Former Tennessee Titans tight end Frank Wycheck believes he has CTE, according to ESPN.
Wycheck told ESPN that he is experiencing migraines, back and neck pain, and anxiety and depression. CTE is marked by those symptoms and more, but is currently only able to be diagnosed post-mortem. There’s been research done on diagnosing CTE in the living, and it is a high priority for researchers, but CTE research in general is preliminary.
Wycheck says he is particularly concerned by the fact that many former football players who killed themselves were diagnosed with CTE post-mortem:
“I worry about, I’m scared about the time if I actually get to that point where these guys [who have committed suicide] have snapped,” he said. “What has made them snap? And that is what I am scared of, that there is something that is going to come over me that is going to make me snap.
“I don’t think I am going to do it, but those guys you would never think in a million years would. And that’s the scary part about it. There is no one that can tell you really anything. It’s just, the damage is done.”
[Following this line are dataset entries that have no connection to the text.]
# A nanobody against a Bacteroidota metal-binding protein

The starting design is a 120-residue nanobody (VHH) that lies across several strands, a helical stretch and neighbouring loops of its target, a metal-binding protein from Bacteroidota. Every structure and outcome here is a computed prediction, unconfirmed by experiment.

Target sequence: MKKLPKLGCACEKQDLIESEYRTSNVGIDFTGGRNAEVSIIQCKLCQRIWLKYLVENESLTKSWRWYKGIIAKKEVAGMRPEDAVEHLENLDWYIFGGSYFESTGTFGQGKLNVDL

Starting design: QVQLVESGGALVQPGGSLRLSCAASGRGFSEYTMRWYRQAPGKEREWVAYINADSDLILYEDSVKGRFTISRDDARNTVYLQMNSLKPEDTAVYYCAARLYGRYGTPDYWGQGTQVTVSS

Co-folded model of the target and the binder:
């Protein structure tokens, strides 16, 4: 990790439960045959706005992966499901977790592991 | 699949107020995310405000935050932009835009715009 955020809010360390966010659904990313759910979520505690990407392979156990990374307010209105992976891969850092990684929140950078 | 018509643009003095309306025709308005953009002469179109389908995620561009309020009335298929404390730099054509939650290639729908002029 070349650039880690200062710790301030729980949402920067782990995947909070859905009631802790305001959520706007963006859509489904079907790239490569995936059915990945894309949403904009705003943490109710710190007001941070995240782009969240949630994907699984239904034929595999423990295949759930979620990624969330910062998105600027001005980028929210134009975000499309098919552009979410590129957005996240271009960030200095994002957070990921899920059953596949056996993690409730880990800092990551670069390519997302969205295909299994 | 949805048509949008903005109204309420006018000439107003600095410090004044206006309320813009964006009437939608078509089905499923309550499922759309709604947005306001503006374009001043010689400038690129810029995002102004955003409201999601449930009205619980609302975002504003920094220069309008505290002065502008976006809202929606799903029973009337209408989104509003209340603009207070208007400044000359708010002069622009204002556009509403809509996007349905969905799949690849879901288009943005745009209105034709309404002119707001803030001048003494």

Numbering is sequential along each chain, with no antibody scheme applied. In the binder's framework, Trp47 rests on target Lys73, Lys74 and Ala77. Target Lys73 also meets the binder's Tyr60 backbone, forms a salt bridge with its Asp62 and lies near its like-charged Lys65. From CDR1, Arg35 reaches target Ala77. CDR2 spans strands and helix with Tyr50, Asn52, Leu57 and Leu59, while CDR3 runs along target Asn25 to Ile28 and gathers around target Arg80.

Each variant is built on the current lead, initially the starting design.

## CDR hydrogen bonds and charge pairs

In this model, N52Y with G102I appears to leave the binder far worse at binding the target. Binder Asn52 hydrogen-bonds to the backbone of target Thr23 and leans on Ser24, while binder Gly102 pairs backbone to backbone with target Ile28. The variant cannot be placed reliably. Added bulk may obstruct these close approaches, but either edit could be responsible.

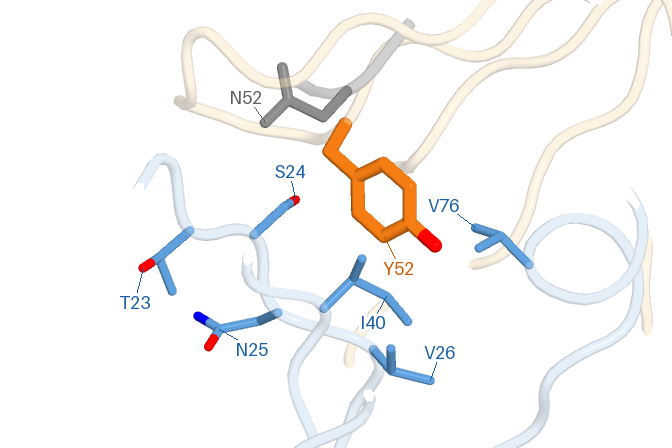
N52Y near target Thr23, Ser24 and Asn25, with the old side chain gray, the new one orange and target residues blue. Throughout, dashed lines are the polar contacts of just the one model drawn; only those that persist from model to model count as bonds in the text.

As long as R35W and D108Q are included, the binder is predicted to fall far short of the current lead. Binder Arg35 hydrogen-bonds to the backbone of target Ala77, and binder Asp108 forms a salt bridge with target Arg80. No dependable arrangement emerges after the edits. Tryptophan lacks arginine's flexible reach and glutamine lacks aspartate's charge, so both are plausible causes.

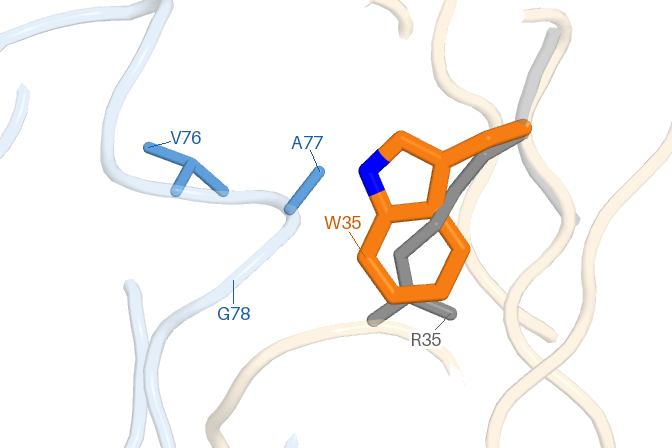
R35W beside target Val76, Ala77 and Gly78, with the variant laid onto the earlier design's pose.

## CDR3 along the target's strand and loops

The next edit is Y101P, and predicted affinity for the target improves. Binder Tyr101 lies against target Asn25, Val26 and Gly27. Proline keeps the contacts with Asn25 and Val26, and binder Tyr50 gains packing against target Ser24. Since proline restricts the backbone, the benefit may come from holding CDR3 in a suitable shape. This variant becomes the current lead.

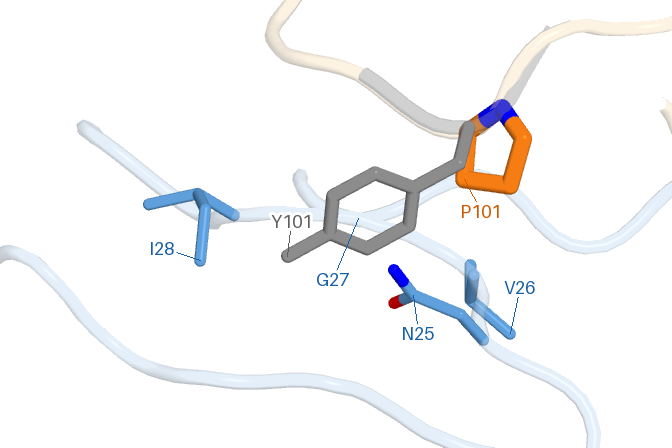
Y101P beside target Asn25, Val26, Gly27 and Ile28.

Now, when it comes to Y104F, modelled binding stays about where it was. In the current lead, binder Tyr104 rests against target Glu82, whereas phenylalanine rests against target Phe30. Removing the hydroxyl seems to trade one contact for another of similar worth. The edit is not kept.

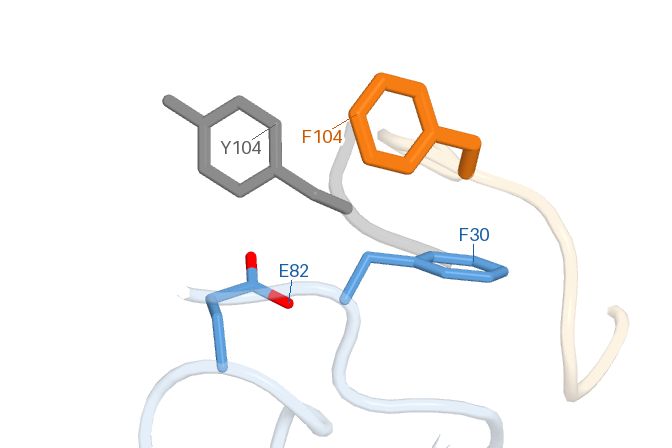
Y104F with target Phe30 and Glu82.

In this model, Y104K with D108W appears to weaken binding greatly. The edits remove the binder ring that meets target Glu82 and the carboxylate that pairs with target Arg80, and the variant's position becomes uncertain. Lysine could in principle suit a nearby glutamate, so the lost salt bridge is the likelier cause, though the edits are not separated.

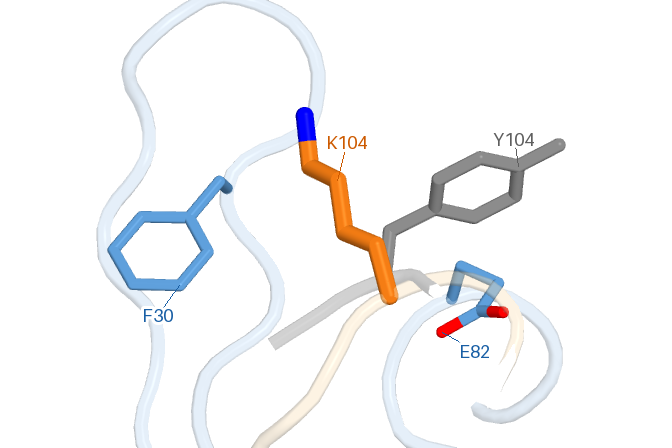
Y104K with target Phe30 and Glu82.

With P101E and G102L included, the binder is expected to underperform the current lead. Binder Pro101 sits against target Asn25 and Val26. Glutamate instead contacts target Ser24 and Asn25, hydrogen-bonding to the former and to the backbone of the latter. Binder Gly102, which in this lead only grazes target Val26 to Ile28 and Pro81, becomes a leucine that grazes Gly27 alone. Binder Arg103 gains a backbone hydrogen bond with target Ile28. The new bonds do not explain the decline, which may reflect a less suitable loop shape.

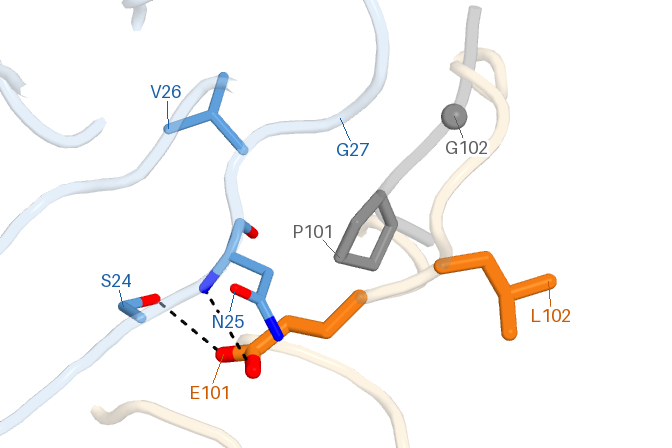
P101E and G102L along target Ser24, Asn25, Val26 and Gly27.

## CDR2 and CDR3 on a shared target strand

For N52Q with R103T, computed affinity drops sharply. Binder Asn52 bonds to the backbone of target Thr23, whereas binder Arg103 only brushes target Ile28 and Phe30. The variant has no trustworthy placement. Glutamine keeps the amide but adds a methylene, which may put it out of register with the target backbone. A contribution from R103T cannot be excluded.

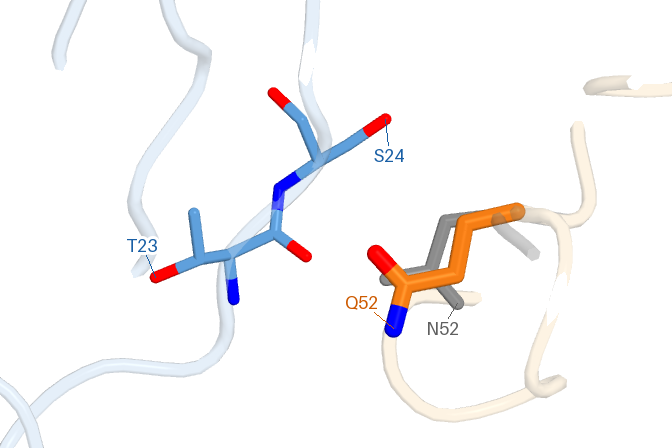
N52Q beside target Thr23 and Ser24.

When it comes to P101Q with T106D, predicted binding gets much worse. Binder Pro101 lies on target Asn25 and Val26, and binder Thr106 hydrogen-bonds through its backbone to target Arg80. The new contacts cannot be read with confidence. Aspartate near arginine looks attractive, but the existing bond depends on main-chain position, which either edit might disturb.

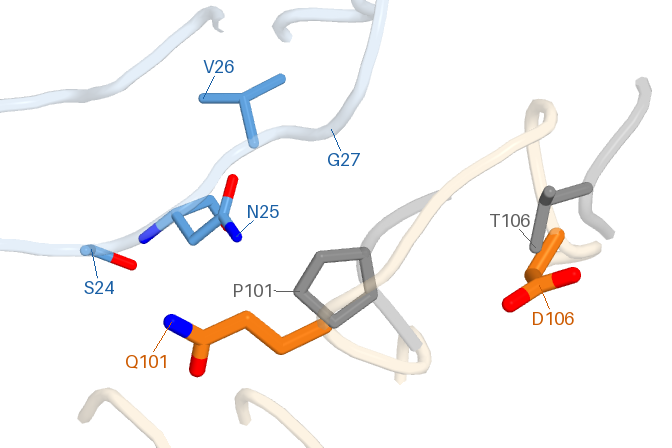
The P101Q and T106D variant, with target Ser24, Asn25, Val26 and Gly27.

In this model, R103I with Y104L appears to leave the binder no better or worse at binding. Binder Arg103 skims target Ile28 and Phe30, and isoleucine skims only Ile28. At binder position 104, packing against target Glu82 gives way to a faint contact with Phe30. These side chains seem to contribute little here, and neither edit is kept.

Wycheck remembers playing football when he was as young as five years old, and recalls “dings and flashes” at the time. Preliminary research suggests that playing football before age 12 is significantly more dangerous than starting to play football at ages 12 and up. Wycheck says that if he had a son—he has two daughters—he would have allowed him to play football, but not before age 12.
Like many other former football players who struggle with symptoms associated with CTE, Wycheck still looks fondly on his time playing the game. At the time Wycheck was playing, and at any time until very recently, players were not aware of the extent of damage they were doing to their brains and bodies.
Wycheck was part of the Music City Miracle play during the 1999-2000 AFC wild card game; the Titans eventually made it to the Super Bowl, but lost to the St. Louis Rams at the beginning of their Greatest Show On Turf run.
ESPN reports Wycheck plans to donate his brain to Concussion Legacy Foundation, the leading facilitator for brain research at Boston University’s industry-leading CTE Center. CLF has designated February 2017 as “Brain Pledge Month,” a somewhat awkward phrase for its drive to recruit people who have played contact sports to agree to have their brains sent for research after their death.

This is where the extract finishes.